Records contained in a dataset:
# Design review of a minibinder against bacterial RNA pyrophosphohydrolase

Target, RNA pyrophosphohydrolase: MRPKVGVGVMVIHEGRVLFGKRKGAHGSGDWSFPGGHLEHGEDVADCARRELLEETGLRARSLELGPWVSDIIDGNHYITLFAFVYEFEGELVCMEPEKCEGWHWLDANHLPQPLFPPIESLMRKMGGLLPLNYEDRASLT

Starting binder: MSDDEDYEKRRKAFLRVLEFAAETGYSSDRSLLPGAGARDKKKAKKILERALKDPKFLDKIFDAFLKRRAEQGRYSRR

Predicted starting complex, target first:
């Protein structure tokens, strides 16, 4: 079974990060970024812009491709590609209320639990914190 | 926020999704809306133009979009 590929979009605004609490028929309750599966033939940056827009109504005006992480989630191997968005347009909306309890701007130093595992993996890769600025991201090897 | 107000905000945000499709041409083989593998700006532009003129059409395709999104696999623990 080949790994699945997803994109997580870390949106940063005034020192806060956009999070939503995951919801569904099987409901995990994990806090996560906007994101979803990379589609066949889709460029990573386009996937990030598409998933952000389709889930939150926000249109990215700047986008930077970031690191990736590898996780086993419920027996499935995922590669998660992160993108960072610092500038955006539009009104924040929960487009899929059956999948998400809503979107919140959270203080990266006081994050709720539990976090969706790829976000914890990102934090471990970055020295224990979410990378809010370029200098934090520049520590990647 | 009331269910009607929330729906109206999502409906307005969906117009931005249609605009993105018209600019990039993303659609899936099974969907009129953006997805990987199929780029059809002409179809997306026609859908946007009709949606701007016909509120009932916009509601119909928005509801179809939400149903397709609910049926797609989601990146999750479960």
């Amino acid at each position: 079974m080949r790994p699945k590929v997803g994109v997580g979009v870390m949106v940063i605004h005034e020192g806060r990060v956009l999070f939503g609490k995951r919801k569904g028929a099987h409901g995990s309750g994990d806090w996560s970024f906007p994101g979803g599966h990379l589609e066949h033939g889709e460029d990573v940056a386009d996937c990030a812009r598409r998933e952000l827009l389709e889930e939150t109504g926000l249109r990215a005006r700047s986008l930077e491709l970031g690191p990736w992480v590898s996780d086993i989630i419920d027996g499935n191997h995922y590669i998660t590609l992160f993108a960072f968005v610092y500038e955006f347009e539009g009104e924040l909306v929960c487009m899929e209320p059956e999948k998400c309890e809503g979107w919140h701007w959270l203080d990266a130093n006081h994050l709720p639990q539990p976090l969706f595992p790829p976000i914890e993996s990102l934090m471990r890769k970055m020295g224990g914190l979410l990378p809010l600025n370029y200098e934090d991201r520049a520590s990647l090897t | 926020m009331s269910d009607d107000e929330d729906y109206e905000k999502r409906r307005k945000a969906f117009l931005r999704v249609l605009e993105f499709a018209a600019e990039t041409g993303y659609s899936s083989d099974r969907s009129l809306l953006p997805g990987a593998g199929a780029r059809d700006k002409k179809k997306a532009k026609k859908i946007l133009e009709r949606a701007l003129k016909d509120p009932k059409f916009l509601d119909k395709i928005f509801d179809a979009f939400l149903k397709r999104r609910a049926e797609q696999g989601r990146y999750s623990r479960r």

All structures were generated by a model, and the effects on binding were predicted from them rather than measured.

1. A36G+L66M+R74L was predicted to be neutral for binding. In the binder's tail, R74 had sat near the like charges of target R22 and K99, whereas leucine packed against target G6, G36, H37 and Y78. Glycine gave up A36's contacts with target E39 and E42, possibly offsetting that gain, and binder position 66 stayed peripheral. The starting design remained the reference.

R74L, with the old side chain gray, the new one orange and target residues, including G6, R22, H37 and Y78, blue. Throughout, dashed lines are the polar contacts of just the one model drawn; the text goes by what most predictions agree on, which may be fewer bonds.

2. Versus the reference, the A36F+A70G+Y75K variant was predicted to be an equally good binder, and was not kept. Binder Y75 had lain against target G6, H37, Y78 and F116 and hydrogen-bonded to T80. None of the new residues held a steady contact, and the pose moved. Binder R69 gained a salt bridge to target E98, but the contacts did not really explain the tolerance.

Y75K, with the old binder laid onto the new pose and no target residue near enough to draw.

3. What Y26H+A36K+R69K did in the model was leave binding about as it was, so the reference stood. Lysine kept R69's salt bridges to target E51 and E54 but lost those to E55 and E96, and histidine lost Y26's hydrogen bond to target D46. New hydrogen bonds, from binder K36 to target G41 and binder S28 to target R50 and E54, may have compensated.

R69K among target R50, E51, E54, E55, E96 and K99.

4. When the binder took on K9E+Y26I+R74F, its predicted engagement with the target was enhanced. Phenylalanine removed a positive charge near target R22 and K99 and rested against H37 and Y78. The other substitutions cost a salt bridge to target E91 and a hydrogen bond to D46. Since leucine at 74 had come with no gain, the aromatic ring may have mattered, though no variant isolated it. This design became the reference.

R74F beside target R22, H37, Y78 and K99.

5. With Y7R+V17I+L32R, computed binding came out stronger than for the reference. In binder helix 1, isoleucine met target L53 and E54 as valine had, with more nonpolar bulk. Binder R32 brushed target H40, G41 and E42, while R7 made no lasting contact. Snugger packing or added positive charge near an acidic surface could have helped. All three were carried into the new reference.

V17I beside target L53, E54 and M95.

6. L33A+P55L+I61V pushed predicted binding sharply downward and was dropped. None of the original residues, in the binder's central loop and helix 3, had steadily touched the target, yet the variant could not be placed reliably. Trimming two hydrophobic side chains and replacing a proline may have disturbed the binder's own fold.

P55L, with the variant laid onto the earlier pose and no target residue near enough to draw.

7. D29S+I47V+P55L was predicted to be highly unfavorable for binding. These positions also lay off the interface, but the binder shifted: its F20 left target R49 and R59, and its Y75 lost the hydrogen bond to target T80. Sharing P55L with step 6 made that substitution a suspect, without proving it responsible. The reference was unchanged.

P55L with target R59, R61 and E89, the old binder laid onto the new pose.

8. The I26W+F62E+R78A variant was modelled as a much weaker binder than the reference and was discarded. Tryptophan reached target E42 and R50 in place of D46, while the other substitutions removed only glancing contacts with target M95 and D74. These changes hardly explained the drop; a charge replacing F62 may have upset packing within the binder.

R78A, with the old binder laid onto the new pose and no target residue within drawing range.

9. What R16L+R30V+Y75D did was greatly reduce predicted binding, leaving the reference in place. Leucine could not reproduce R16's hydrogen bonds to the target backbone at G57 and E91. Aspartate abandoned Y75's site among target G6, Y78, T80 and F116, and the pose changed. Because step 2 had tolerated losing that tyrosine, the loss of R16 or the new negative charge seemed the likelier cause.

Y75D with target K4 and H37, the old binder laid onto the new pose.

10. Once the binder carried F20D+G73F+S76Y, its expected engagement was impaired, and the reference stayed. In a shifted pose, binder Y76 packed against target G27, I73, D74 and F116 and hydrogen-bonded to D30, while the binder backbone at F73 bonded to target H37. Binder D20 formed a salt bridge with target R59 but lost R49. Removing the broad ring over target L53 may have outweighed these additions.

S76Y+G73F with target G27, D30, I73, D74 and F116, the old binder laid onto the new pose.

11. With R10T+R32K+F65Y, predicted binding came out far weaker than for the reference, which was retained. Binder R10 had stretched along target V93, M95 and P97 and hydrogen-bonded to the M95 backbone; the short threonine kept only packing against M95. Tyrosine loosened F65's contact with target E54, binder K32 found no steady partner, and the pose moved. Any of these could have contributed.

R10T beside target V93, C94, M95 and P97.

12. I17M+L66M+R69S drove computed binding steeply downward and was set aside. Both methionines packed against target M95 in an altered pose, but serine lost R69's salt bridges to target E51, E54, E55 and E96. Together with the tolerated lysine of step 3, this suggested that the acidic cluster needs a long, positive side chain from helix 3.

▶ **WHAT THE EXERCISE ASKS**
Find the count of lines in the data above where the word "downward" occurs, and write down only that count.

▶ **ANSWER SPACE**
2